§ Exercise:
Copy nothing from the entries below except the lines from the one containing "All structures and binding outcomes" through the one containing "Here Leu24Glu/Ile28Leu/Arg38Met sharply", and copy those exactly.
---------- Study material ----------
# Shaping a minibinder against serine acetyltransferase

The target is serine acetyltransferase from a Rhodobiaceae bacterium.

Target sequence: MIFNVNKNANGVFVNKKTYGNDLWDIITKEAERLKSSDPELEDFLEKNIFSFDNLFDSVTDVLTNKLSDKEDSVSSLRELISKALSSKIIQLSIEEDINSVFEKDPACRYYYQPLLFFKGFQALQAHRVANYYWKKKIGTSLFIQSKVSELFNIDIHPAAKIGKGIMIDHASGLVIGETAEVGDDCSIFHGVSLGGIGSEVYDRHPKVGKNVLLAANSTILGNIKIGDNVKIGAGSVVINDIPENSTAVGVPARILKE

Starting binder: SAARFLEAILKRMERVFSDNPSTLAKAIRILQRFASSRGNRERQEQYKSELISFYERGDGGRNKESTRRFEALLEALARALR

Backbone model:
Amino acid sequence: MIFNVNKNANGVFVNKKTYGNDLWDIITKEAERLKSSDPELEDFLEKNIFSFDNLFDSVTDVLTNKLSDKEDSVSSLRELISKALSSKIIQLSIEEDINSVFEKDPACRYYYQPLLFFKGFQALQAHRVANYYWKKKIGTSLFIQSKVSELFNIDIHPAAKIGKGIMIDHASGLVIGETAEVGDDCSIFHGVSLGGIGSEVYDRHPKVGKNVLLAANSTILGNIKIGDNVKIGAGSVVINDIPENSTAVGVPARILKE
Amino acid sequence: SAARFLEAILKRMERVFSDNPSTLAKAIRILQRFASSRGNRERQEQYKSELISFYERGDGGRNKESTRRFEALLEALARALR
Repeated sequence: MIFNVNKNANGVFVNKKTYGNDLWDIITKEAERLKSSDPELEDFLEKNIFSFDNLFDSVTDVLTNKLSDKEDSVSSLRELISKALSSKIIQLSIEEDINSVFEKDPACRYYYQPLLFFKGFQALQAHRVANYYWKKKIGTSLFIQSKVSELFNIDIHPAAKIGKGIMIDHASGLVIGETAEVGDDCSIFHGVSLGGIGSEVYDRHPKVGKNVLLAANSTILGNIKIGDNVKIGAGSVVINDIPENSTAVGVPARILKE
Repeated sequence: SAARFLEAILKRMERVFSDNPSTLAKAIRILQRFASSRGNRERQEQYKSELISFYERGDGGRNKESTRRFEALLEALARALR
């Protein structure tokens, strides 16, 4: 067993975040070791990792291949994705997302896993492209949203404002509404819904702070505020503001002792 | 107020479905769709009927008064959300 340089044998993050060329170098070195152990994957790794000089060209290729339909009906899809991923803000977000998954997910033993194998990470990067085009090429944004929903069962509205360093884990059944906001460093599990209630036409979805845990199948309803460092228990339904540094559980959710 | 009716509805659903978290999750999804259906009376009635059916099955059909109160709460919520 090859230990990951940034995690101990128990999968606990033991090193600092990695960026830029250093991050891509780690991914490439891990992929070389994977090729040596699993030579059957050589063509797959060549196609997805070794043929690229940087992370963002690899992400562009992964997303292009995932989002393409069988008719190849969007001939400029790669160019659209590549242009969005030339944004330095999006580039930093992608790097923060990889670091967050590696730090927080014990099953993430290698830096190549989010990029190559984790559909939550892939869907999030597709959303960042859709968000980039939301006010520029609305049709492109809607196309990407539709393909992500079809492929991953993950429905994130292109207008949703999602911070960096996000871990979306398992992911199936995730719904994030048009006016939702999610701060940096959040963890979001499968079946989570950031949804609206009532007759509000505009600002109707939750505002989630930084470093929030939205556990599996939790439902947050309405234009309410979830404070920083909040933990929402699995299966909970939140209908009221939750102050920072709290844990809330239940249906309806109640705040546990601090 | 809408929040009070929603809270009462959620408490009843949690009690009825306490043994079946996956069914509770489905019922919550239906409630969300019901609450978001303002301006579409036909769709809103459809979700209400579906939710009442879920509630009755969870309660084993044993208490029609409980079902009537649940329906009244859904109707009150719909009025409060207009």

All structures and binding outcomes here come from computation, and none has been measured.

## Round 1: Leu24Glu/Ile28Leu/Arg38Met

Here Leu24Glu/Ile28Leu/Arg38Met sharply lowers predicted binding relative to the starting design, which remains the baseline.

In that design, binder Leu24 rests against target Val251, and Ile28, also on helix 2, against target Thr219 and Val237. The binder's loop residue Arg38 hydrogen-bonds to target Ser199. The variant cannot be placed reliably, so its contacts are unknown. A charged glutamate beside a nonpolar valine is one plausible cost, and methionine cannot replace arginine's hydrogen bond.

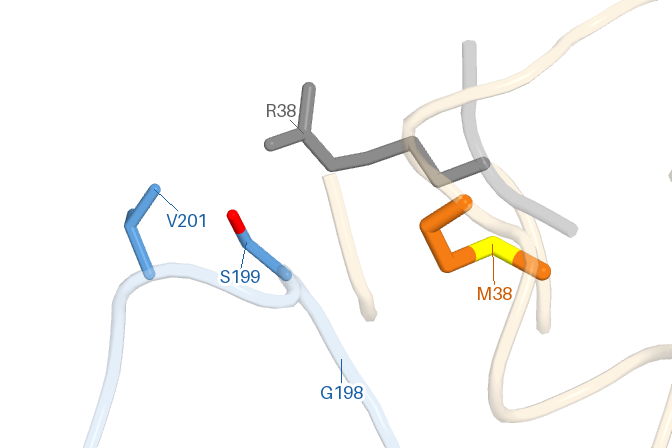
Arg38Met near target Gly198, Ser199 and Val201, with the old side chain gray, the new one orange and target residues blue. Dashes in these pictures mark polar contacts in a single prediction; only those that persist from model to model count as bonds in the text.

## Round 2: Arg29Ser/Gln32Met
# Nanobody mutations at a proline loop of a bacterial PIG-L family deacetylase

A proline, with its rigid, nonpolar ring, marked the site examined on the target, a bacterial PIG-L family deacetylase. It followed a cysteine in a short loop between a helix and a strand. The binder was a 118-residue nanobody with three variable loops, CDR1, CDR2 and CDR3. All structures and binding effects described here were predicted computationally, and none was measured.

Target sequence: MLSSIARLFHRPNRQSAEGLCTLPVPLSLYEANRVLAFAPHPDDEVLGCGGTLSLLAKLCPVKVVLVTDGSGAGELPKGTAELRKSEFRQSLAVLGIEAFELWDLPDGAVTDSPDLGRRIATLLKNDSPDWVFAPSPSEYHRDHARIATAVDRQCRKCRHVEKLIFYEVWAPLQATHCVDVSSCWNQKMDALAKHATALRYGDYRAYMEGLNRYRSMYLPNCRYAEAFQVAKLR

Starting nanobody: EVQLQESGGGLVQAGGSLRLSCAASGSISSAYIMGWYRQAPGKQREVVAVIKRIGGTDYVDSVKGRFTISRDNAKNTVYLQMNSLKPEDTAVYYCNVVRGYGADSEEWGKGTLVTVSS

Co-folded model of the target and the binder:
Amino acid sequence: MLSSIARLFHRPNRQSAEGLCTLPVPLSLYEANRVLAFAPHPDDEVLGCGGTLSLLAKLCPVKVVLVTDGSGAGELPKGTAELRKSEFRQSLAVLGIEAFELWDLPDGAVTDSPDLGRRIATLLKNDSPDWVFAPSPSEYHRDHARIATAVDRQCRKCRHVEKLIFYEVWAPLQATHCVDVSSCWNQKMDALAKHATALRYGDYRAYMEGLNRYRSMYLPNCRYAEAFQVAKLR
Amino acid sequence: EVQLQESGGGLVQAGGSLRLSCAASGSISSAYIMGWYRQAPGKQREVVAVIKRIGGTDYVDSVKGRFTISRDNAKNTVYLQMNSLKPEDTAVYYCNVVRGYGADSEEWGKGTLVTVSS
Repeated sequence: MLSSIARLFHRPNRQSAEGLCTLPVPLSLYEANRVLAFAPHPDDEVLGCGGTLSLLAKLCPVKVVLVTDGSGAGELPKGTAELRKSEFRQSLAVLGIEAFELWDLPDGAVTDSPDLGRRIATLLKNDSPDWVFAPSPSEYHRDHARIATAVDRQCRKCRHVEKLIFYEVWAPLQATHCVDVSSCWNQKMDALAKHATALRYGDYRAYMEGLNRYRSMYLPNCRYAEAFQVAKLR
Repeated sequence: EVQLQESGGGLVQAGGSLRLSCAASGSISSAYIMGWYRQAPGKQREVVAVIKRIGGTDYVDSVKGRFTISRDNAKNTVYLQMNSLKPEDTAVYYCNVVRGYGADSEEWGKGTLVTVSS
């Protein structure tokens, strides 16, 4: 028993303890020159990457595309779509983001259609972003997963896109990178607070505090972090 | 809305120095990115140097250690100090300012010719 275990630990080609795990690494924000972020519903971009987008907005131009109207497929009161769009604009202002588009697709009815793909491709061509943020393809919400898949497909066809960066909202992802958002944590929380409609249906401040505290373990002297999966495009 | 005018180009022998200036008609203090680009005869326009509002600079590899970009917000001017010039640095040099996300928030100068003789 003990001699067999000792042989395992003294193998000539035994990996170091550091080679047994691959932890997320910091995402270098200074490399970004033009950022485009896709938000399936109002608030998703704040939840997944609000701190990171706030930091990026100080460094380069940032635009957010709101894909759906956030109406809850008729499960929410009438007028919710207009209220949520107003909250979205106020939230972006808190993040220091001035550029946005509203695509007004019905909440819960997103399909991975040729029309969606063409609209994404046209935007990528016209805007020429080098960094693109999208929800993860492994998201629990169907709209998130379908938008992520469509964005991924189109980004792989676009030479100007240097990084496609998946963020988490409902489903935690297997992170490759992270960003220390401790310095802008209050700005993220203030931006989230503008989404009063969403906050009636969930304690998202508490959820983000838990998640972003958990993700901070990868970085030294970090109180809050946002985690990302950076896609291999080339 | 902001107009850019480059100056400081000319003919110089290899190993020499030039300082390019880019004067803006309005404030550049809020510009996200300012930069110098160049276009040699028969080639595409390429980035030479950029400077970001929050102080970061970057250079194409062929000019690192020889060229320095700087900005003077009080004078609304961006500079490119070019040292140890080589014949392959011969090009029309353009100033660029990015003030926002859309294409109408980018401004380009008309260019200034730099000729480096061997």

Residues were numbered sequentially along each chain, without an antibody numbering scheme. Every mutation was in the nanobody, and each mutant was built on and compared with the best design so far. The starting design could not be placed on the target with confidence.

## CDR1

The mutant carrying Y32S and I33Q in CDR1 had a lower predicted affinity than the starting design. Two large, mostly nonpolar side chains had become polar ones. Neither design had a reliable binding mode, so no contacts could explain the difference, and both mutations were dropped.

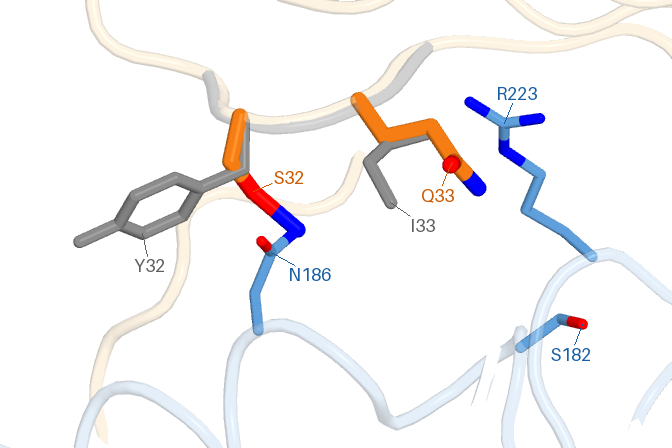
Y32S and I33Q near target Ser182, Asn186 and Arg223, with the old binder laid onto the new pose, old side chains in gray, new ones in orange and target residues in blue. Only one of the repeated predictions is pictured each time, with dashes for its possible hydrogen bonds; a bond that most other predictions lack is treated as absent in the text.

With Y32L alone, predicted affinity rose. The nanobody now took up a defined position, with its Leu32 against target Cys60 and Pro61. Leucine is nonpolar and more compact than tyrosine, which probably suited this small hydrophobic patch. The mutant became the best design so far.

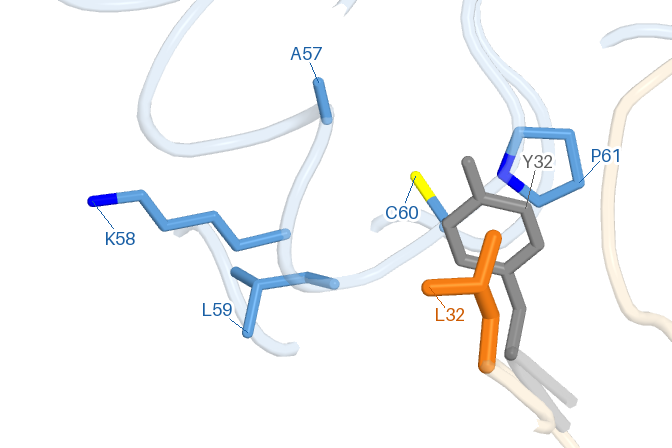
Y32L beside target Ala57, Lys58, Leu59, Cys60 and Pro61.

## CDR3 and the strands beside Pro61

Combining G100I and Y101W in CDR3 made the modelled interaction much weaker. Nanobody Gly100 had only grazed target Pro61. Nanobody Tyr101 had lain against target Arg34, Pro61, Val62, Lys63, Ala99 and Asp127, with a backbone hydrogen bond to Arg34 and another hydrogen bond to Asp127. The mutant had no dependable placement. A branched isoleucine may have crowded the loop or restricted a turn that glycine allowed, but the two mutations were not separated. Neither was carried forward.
----------
§ Exercise result:
All structures and binding outcomes here come from computation, and none has been measured.

## Round 1: Leu24Glu/Ile28Leu/Arg38Met

Here Leu24Glu/Ile28Leu/Arg38Met sharply lowers predicted binding relative to the starting design, which remains the baseline.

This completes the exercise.